A few days ago, Nicola Sottocornola asked about a problem with field extensions:
> how can I define the prime sub-field of e in my example?
> gap> Indeterminate(Rationals,"x");;
> gap> p:=UnivariatePolynomial(Rationals,[5,0,-20,0,16],1);;
> gap> e:=FieldExtension(Rationals,p);
> gap> f:=PrimeField(e);
First, I have to apologize for this bug here. The code for algebraic
extensions is comparatively old (it was implemented to check some of the
new concepts of the type system in GAP 4) and provided a method for `Field'
which was not compatible with the (newer) formal definition, namely for
`Field' to return the smallest subfield containing the elements. This is
clearly a bug and will be corrected in the next bugfix.

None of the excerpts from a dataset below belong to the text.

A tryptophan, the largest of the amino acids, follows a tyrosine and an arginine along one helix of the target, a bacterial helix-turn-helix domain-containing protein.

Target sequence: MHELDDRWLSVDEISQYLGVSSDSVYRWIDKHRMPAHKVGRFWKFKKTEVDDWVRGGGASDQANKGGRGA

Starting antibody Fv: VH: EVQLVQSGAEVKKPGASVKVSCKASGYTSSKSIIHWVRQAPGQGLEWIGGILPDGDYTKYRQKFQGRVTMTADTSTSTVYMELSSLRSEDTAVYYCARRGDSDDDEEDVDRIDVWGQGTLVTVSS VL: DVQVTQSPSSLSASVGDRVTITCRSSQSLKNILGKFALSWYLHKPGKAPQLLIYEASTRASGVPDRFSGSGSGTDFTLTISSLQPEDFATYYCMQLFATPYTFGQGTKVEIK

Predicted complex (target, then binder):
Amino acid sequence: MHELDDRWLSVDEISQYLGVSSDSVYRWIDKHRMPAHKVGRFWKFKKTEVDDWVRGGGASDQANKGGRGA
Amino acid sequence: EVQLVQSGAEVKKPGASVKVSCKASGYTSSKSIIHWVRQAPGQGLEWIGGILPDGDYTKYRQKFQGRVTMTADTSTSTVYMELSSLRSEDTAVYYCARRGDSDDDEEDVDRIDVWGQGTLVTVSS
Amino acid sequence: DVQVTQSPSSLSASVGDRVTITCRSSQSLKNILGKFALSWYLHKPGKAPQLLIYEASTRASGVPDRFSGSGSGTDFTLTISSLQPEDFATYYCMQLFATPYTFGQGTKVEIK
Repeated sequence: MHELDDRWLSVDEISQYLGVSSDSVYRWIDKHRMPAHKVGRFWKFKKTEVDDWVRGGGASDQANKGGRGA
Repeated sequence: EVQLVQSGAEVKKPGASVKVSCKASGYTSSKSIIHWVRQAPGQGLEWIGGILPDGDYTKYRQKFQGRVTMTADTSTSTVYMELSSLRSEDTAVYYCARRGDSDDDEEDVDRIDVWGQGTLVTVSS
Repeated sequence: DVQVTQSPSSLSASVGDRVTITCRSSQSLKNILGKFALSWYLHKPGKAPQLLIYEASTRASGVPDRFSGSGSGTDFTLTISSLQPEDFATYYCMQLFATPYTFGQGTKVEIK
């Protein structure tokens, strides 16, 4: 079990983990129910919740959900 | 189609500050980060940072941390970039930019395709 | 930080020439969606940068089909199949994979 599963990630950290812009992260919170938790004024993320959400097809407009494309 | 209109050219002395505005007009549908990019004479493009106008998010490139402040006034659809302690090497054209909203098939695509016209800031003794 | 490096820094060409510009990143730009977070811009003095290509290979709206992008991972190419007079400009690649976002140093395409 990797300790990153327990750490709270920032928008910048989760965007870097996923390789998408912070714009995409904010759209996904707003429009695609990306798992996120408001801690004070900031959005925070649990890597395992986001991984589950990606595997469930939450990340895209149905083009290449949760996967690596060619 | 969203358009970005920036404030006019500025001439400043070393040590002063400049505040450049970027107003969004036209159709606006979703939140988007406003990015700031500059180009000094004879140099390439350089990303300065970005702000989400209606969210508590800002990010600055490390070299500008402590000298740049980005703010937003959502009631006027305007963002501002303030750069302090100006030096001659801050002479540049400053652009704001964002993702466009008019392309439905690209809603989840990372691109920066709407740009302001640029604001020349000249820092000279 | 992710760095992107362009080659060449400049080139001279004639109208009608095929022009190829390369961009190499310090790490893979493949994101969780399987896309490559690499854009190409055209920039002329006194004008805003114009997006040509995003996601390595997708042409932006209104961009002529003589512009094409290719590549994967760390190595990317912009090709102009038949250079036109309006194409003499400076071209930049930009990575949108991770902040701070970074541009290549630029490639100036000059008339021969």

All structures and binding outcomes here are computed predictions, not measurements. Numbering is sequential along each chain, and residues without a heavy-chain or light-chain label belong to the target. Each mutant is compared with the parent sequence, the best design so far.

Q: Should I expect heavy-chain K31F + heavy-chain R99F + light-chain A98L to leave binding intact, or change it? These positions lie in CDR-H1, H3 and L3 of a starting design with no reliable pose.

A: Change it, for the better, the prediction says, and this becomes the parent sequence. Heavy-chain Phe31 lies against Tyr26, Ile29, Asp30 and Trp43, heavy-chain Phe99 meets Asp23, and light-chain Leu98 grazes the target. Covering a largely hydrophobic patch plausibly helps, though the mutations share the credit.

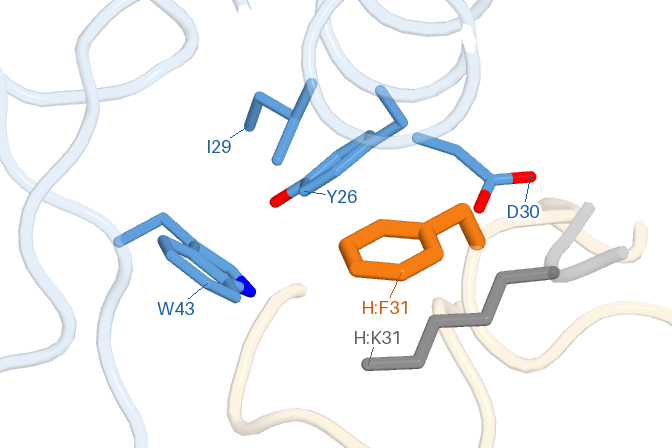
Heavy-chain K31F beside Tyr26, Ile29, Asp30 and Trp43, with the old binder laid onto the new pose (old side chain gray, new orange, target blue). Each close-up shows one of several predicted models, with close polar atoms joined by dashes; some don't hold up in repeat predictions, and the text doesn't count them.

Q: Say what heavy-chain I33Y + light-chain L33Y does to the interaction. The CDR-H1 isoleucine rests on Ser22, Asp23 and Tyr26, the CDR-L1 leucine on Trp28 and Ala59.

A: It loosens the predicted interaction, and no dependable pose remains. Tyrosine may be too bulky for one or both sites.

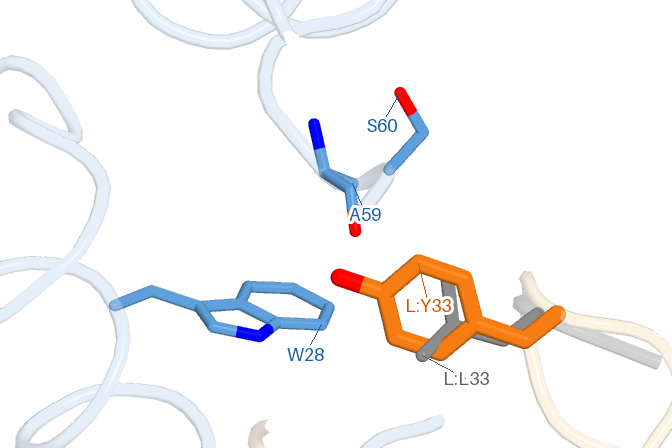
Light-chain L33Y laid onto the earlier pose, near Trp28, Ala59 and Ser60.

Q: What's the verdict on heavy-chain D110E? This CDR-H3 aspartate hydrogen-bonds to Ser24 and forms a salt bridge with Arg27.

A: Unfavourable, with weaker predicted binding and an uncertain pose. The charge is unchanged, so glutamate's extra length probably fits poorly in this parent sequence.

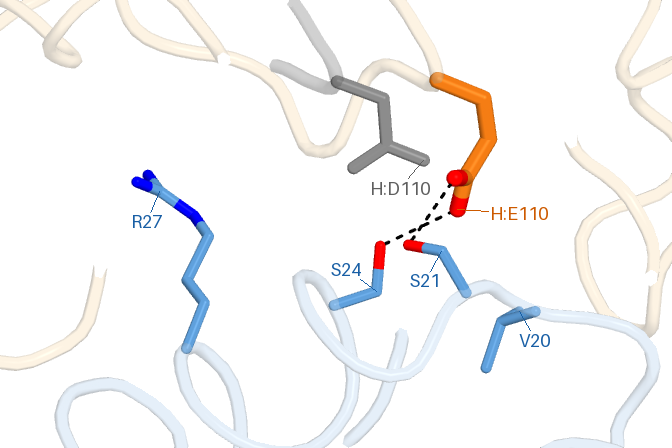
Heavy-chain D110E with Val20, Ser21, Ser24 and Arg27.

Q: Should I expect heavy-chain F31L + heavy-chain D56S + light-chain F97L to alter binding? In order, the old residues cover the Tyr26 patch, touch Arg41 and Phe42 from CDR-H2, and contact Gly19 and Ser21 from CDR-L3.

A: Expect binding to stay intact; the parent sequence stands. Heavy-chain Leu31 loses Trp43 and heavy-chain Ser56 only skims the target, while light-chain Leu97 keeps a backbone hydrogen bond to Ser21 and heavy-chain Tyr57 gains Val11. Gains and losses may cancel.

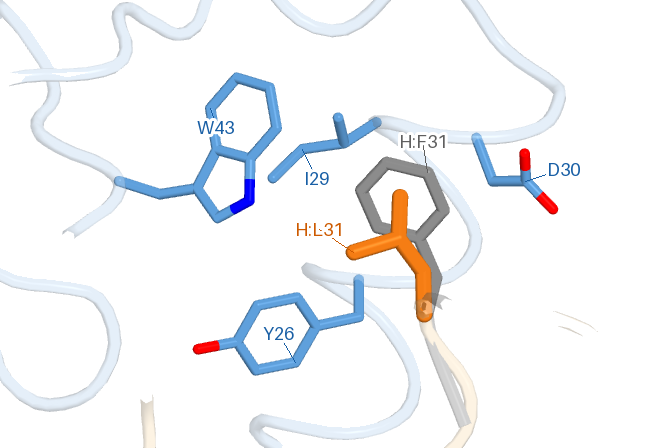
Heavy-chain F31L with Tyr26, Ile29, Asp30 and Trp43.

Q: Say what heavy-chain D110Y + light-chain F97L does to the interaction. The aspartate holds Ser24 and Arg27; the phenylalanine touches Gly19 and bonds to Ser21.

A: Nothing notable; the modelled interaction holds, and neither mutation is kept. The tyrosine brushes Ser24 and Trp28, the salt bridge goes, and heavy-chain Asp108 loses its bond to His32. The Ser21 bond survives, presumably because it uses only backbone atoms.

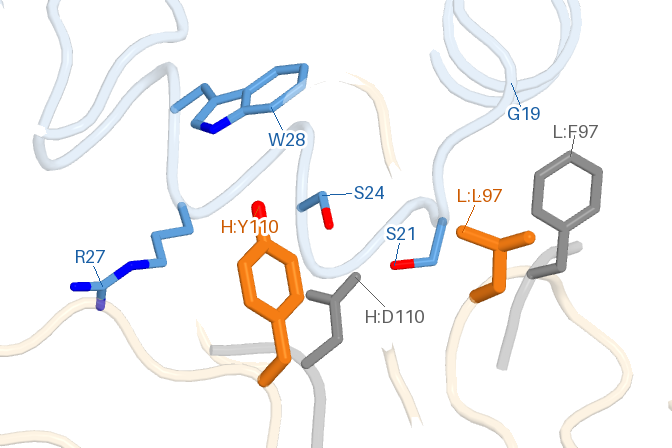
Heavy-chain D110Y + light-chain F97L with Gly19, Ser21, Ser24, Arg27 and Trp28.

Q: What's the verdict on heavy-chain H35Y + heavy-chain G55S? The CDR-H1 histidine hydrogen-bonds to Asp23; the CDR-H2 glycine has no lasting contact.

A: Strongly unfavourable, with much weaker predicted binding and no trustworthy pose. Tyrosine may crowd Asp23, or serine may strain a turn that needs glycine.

Thank you very much
for reporting it.
For the concrete problem, however, this might be of little help: At the
moment there is no functionality in GAP to construct subfields of algebraic
extensions as objects. (Your example will create an object with which nothing
can be done.)
To my knowledge there also are no plans to provide such functionality in the
Unless you are satisfied with a pure element arithmetic, you therefore might
be better off with a purely number theory system, such as PARI or KANT, both
of which are available on the web.
I'm sorry for not being able to provide more help.